A means of communicating

 In some cases we may use money as a way of communicating anger to our partner but in an indirect, passive aggressive way. So, the partner who feels she has to take the lion’s share of responsibility when it comes to having a steady job to pay the bills may feel resentment to her disorganised,  low-earning partner. She may communicate this resentment by insisting, for example, that they don’t have the money to pay for their child to go on the school trip to New York.  Even though it could have been possible, with some careful budgeting, to pay for the trip she wants to ‘punish’ her partner for his not taking more financial responsibility.

 One of the most common feelings that people can feel around money is shame, especially if one partner feels that they are not earning enough or they have lost money in poor business decisions, gambling or an addiction.
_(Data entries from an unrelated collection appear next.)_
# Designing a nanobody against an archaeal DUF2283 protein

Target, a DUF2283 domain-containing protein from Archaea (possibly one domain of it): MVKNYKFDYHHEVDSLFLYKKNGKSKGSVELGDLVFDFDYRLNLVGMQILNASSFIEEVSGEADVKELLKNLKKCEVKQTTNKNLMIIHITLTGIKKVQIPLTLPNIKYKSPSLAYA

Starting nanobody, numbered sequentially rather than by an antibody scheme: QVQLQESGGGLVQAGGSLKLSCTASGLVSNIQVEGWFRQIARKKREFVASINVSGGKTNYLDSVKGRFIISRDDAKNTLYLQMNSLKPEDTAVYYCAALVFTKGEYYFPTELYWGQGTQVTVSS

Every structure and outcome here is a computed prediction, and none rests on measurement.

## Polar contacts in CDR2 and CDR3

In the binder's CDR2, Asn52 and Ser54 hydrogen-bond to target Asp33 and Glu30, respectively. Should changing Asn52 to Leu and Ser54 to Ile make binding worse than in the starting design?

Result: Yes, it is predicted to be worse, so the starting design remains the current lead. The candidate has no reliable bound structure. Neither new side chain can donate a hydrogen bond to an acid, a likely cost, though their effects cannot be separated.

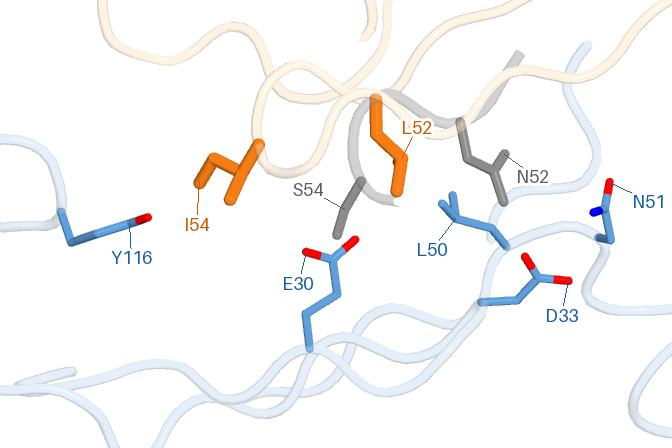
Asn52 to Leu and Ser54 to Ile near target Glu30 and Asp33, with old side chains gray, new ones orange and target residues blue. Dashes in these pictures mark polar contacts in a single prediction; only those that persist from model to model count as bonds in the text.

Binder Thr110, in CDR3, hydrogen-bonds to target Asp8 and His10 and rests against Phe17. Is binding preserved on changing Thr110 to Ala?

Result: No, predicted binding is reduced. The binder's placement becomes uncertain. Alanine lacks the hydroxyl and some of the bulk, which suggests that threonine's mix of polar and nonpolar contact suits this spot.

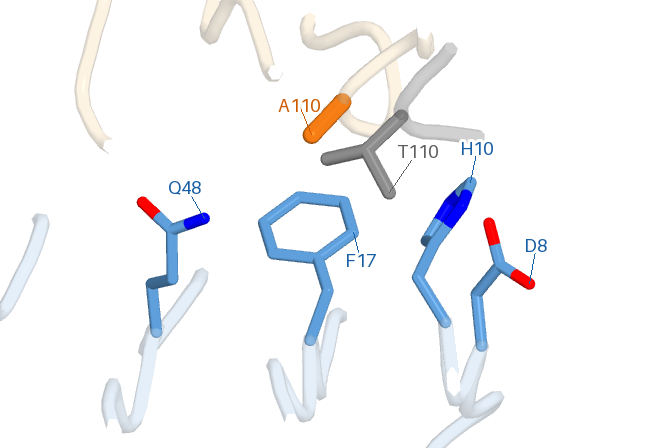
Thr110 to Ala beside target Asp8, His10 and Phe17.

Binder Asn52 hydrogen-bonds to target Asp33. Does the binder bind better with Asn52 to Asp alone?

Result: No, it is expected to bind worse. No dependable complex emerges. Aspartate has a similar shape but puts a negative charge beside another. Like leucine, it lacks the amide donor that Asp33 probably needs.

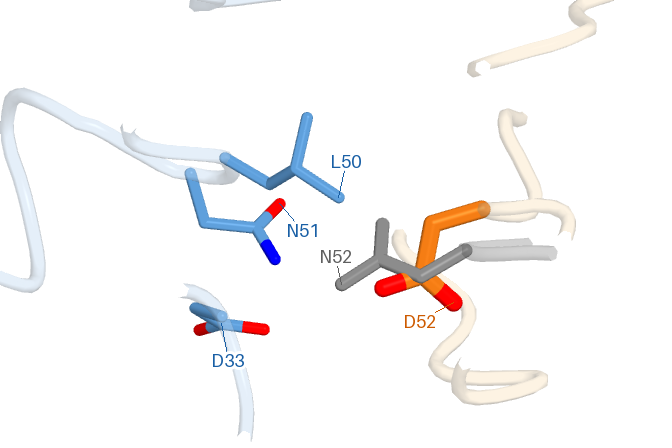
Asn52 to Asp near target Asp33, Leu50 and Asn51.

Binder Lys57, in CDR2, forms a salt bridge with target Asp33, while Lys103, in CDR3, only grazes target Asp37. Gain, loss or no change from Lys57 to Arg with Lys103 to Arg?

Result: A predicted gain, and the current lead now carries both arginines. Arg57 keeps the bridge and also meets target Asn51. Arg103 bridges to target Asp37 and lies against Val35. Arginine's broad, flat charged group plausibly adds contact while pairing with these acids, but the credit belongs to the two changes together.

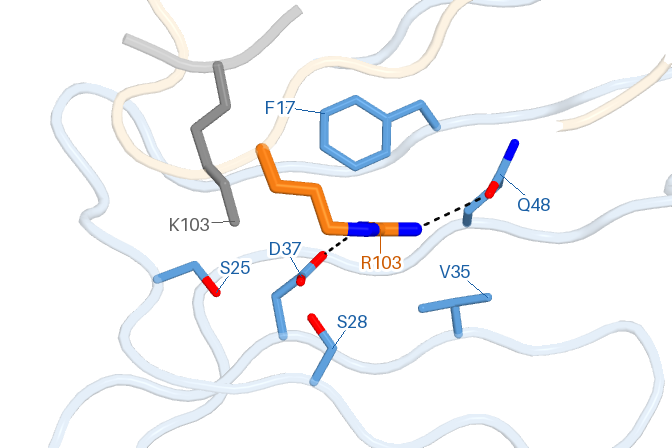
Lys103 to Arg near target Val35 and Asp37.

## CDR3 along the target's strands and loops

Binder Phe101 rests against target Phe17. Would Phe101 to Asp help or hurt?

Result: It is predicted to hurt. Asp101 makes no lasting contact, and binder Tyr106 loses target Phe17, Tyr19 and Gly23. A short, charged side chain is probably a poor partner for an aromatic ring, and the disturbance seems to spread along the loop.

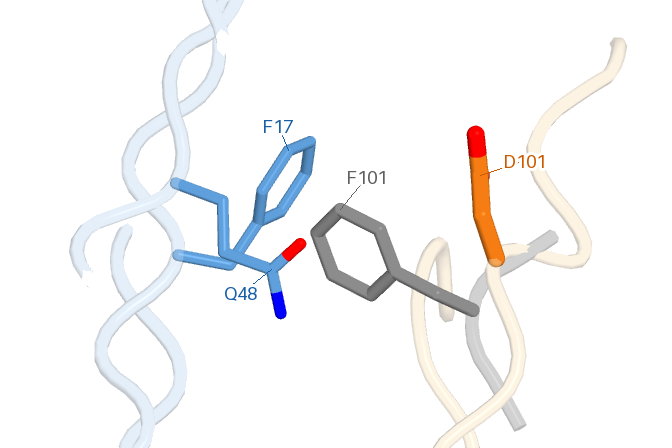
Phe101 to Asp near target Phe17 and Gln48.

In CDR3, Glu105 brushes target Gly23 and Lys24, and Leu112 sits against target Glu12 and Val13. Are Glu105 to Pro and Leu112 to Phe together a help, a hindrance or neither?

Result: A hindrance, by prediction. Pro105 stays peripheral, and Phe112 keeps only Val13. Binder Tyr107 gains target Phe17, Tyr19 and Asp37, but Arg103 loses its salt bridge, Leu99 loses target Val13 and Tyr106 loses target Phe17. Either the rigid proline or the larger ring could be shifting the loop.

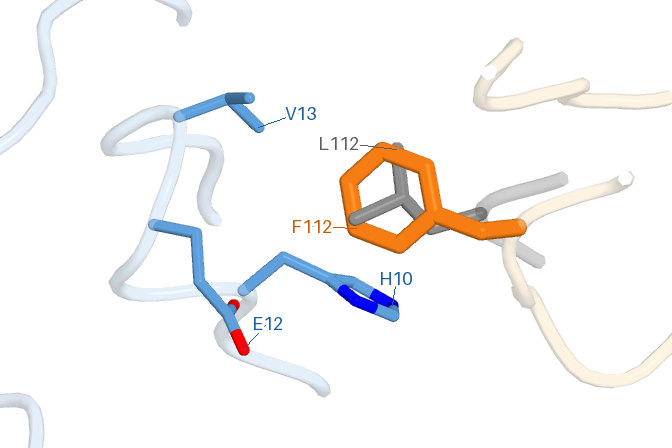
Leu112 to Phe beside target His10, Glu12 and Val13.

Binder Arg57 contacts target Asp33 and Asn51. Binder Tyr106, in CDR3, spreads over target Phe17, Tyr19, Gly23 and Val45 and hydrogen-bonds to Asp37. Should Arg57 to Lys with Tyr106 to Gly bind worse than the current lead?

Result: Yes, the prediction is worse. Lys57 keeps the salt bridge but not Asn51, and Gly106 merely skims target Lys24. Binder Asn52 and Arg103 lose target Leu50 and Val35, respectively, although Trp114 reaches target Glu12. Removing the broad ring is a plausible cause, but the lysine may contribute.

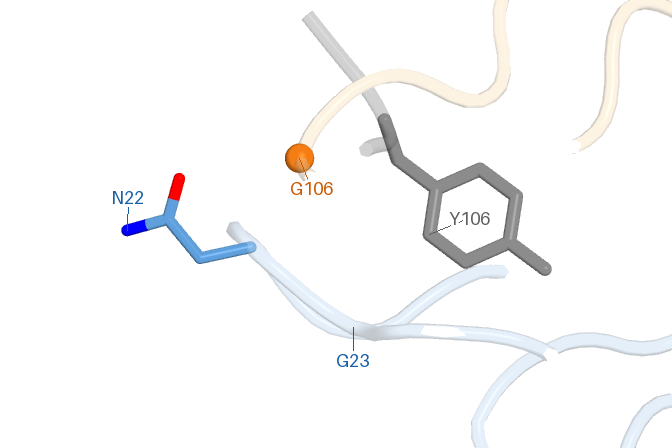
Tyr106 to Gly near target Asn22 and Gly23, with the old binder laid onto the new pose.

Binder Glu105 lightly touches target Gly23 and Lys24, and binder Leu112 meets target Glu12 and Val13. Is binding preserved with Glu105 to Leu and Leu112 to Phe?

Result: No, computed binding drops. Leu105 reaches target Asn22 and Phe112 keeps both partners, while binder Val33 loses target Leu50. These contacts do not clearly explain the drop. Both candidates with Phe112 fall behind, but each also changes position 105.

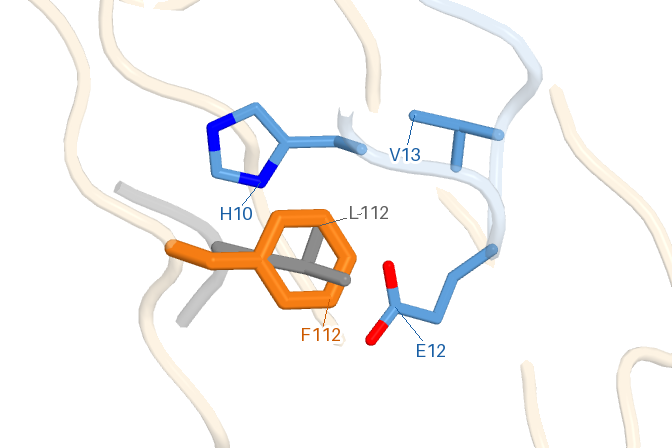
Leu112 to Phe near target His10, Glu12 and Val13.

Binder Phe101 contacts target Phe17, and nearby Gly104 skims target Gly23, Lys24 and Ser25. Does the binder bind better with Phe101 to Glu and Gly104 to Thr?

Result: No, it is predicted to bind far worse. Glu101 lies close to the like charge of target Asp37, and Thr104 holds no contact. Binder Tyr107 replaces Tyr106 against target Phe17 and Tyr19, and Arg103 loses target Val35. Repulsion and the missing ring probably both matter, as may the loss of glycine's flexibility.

When you feel shame you may try to keep any losses secret and not be willing to openly discuss the situation with your partner, which can end up making the situation worse. 

 The answer is to be willing to talk about these issues, including ones that may bring up shame or discomfort. A 2019 survey by Lloyds Bank found that 44% of couples say they try to avoid talking about money with their partner.

 It is also important to try and understand your partner’s attitudes, even if they are different to yours, and to be curious about how your partner’s upbringing may have influenced them when it comes to money issues. 

 Being open and having an intention to talk non-defensively about financial matters can enable the couple to discuss their differences and try and reach some kind of agreement or compromise about spending and income.